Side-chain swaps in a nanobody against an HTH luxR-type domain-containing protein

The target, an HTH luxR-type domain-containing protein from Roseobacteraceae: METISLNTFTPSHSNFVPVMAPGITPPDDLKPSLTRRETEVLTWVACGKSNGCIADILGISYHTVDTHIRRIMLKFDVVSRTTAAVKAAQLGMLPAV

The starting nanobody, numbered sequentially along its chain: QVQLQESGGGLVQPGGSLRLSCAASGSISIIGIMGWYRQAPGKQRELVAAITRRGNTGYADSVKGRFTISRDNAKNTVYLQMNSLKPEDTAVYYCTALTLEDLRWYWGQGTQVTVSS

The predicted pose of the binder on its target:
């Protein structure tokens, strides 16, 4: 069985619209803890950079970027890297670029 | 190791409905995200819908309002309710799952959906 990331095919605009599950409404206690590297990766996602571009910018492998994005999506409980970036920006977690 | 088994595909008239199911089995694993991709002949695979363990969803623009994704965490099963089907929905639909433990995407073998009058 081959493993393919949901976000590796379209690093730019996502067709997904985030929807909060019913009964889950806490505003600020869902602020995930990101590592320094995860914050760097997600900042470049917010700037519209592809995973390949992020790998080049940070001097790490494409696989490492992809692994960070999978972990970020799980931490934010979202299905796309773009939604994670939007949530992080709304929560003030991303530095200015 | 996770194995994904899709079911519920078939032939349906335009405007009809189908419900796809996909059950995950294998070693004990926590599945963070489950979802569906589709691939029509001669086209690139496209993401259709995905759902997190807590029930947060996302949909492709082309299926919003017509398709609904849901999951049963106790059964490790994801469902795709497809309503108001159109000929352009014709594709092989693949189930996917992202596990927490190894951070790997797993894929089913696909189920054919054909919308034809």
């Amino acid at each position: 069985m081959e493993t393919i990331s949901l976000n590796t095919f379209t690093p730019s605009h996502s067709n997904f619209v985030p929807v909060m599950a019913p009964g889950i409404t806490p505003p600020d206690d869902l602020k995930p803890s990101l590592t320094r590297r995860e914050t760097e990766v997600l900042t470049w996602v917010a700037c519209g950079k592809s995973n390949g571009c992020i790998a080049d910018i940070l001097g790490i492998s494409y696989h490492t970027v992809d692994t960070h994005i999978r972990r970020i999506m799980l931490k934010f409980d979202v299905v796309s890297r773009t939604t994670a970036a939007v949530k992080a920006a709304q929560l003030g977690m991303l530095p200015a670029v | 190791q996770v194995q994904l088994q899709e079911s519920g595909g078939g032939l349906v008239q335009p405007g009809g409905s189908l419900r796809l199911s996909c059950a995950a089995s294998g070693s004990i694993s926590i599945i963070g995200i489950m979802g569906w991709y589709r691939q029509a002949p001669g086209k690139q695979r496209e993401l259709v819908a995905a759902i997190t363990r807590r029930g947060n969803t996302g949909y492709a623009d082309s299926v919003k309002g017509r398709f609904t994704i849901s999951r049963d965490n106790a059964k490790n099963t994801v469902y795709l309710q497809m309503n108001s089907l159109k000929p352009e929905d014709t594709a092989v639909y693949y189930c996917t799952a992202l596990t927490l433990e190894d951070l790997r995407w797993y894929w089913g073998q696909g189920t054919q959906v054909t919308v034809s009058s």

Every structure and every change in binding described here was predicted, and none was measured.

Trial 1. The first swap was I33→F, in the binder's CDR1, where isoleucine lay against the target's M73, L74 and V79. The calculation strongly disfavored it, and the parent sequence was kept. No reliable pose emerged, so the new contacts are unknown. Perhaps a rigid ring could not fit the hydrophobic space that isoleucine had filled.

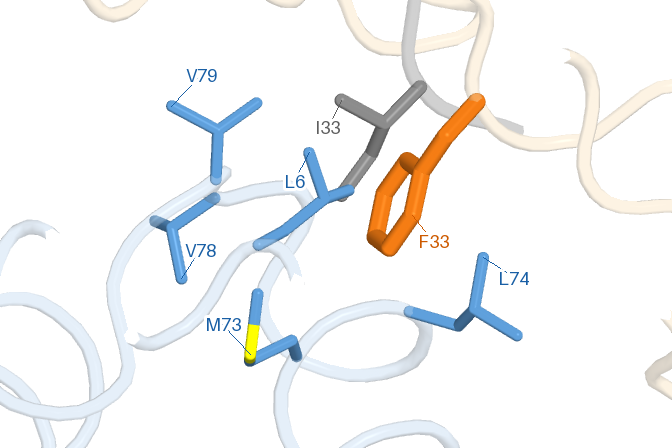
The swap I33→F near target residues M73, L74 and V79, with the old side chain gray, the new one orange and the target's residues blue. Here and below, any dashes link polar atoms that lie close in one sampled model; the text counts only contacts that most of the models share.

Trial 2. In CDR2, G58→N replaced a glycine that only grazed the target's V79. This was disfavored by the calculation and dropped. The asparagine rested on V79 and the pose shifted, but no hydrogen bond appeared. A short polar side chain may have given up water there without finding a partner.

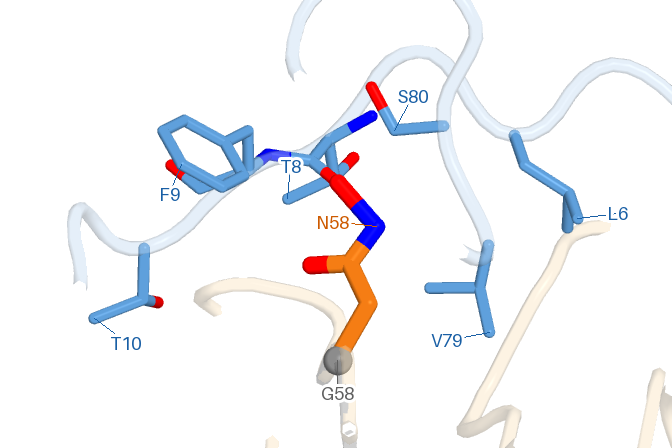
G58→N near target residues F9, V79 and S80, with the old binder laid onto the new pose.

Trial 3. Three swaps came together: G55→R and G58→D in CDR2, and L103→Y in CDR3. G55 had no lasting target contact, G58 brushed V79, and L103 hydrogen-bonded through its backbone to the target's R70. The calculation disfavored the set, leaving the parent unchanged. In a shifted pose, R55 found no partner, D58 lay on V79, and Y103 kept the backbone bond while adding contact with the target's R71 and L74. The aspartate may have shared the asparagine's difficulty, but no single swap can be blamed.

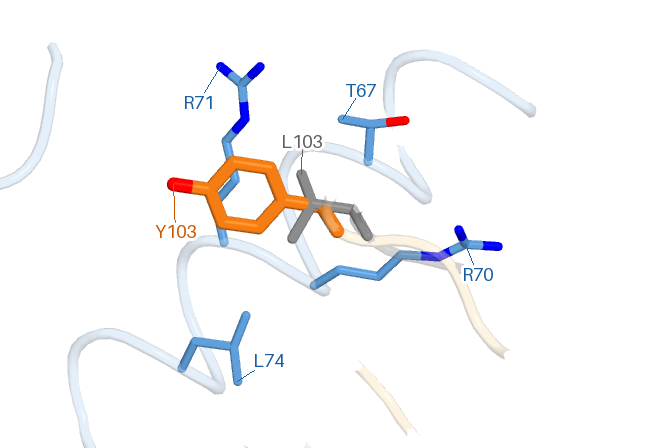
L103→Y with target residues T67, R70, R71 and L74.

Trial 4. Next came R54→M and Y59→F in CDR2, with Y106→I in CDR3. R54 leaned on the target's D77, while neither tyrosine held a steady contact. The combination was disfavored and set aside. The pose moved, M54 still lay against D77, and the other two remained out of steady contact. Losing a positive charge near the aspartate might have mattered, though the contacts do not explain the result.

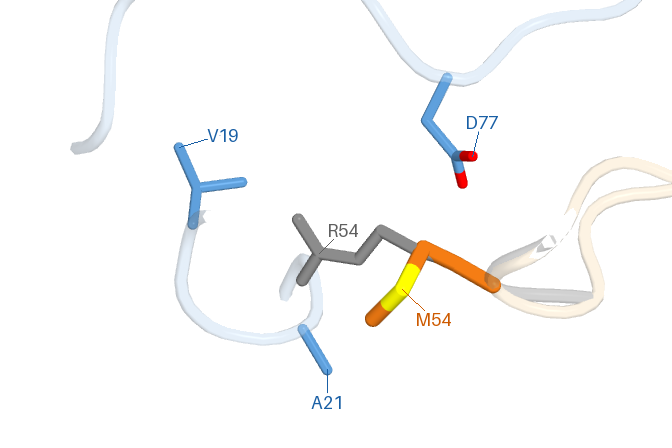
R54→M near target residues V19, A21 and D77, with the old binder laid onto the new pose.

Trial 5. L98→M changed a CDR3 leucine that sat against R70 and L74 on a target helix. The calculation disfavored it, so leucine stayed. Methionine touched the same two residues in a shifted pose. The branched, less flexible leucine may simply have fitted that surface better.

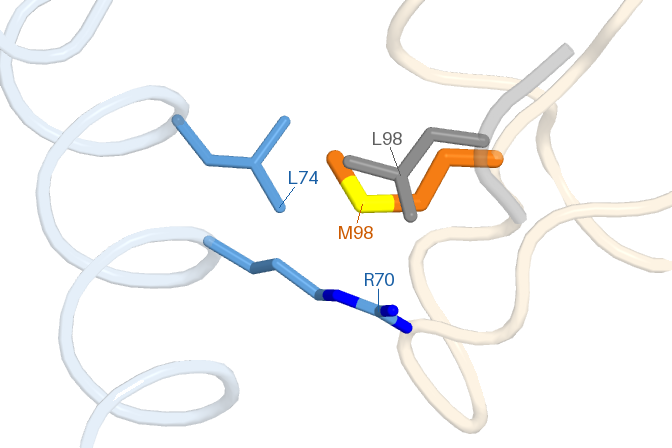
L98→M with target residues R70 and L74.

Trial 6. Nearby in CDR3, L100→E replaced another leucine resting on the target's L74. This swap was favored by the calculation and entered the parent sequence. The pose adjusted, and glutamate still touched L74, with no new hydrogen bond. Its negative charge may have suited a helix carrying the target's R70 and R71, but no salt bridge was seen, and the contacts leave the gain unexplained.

================

- Exercise brief:
Quote every line of the records above, from the first down to the one holding "The predicted pose", exactly as written.

- Expected answer:
Side-chain swaps in a nanobody against an HTH luxR-type domain-containing protein

The target, an HTH luxR-type domain-containing protein from Roseobacteraceae: METISLNTFTPSHSNFVPVMAPGITPPDDLKPSLTRRETEVLTWVACGKSNGCIADILGISYHTVDTHIRRIMLKFDVVSRTTAAVKAAQLGMLPAV

The starting nanobody, numbered sequentially along its chain: QVQLQESGGGLVQPGGSLRLSCAASGSISIIGIMGWYRQAPGKQRELVAAITRRGNTGYADSVKGRFTISRDNAKNTVYLQMNSLKPEDTAVYYCTALTLEDLRWYWGQGTQVTVSS

The predicted pose of the binder on its target:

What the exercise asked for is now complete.